If we are approaching the slow but certain mechanization of intellectual labor, it’s natural to ask, “What would we ever do with a billion times the intelligence?”

I think the vast majority of intelligence supply in the future will be consumed by use cases we can’t foresee yet. It won’t be doing a billion times the same intellectual work we do today, or doing it a billion times faster, but something structurally different.

Rocks and water

Manual supply, whether of energy or intelligence, is like having a bunch of rocks. You find small rocks, big rocks, sharp rocks, and round rocks, each for their own purpose. You can amass a huge rock collection to do different things, but each rock is kind of its own thing. You can’t just say “I have n kg of rocks. That enables XYZ.” You can’t combine small rocks to make a big rock, or turn a big sharp rock into a giant wheel of the same size. There are things you can do with huge rocks that you will never be able to do with a million pebbles.

Scaled, mechanized supply is like water.

Right now, people totally misunderstand what AI is. They see it as a tiger. A tiger is dangerous. It might eat me. It’s an adversary. And there’s danger in water, too — you can drown in it — but the danger of a flowing river of water is very different to the danger of a tiger. Water is dangerous, yes, but you can also swim in it, you can make boats, you can dam it and make electricity. Water is dangerous, but it’s also a driver of civilization, and we are better off as humans who know how to live with and work with water. It’s an opportunity. It has no will, it has no spite, and yes, you can drown in it, but that doesn’t mean we should ban water. And when you discover a new source of water, it’s a really good thing.

I think we, collectively as a species, have discovered a new source of water, and what Midjourney is trying to figure out is, okay, how do we use this for people? How do we teach people to swim? How do we make boats? How do we dam it up? How do we go from people who are scared of drowning to kids in the future who are surfing the wave? We’re making surfboards rather than making water. And I think there’s something profound about that.

David Holz, Midjourney

Water is water. Once you figure out how to rein in water to do useful work, you simply construct a way to channel the flow of water, and then go out to any river or ocean and find some water.
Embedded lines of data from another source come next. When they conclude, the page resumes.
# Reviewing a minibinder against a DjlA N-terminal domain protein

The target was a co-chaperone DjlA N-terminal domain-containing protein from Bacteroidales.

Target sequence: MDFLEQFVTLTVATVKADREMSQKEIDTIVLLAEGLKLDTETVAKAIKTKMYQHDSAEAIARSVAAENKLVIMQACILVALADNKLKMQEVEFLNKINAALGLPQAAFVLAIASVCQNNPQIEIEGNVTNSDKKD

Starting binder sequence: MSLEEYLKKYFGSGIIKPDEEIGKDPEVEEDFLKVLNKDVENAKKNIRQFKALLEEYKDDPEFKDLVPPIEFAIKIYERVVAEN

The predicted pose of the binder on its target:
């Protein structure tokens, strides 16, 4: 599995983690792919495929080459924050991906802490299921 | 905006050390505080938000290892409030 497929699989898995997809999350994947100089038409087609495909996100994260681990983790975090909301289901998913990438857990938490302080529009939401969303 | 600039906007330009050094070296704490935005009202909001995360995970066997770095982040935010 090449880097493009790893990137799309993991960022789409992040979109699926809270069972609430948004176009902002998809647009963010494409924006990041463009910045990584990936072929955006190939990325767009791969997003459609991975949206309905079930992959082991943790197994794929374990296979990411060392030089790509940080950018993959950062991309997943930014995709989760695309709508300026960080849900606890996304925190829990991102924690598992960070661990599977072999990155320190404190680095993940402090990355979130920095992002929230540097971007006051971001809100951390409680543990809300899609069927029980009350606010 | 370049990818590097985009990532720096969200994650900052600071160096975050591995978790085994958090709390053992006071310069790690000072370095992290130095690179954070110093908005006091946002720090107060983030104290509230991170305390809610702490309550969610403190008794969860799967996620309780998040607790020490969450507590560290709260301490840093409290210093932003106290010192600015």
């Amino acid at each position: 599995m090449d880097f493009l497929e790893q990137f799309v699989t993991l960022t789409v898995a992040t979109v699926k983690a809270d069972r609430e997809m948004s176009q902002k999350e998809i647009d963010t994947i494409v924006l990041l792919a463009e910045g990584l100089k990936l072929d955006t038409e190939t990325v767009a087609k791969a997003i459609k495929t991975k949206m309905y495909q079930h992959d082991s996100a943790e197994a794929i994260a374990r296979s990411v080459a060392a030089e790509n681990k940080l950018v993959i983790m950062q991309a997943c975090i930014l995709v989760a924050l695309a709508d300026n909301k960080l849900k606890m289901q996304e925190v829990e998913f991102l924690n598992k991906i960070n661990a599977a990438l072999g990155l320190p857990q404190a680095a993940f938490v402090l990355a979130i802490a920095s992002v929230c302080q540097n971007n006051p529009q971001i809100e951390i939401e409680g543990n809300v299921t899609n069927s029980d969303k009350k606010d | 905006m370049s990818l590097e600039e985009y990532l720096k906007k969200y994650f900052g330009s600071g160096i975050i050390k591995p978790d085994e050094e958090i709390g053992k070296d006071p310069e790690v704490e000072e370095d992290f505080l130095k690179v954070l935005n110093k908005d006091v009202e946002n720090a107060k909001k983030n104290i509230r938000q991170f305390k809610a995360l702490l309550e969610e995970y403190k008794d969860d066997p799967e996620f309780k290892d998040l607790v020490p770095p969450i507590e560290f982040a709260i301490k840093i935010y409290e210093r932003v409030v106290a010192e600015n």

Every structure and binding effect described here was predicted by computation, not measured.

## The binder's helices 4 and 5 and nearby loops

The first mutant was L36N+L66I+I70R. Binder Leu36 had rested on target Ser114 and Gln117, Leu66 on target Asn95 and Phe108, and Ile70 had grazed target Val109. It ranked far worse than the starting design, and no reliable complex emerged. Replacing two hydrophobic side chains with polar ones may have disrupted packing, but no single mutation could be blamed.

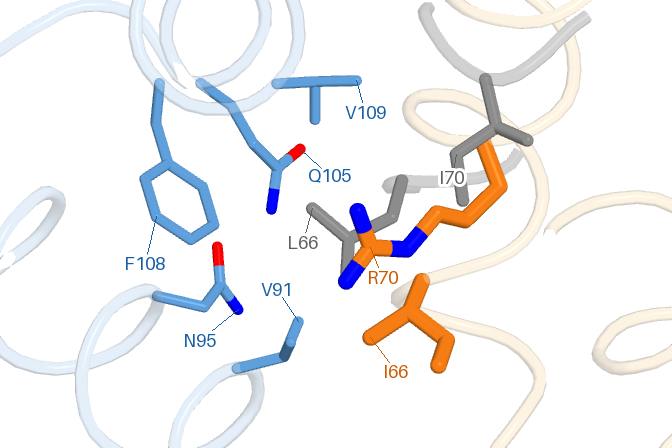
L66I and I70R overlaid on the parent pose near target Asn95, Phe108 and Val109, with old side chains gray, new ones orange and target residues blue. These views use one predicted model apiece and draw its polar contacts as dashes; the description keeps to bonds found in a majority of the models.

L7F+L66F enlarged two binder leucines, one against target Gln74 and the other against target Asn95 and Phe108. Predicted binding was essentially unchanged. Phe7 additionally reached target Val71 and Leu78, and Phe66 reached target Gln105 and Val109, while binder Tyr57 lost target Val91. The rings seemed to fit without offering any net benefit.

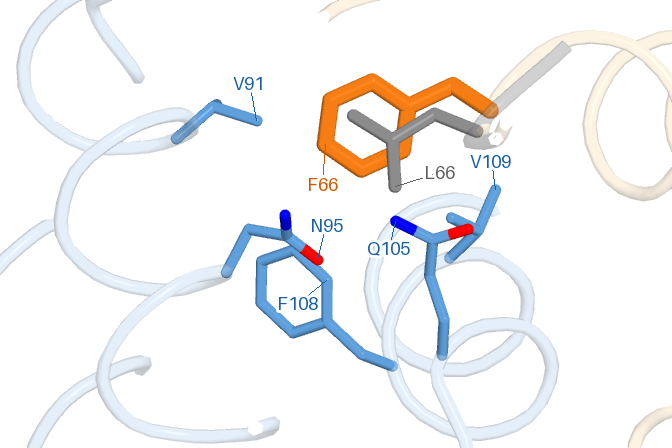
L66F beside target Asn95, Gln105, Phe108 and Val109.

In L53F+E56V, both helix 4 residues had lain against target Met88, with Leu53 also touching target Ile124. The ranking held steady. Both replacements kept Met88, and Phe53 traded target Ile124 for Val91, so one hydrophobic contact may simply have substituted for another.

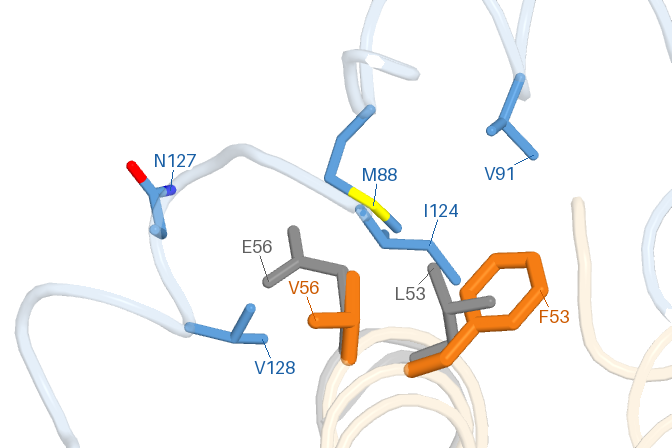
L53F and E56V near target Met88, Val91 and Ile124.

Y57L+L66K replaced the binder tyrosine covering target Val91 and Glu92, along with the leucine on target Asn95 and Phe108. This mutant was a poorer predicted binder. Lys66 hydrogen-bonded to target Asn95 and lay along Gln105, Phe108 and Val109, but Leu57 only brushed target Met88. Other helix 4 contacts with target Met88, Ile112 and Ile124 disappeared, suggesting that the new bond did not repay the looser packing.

All water is the same, and having twice the water gives you twice as much of whatever you want to use the water for. A billion times the water, a billion times the output. Water can flow constantly, continuously, forever, as long as the river flows and the tides come and go. Every drop of water costs the same, and every drop of water is like every other drop of water. There is only less, or more, and how you put it to work.

Water, given enough time, can chip and dissolve any rock into powder. But rocks held together can guide where water flows, and by doing so, carve rivers and canyons and even move coastlines.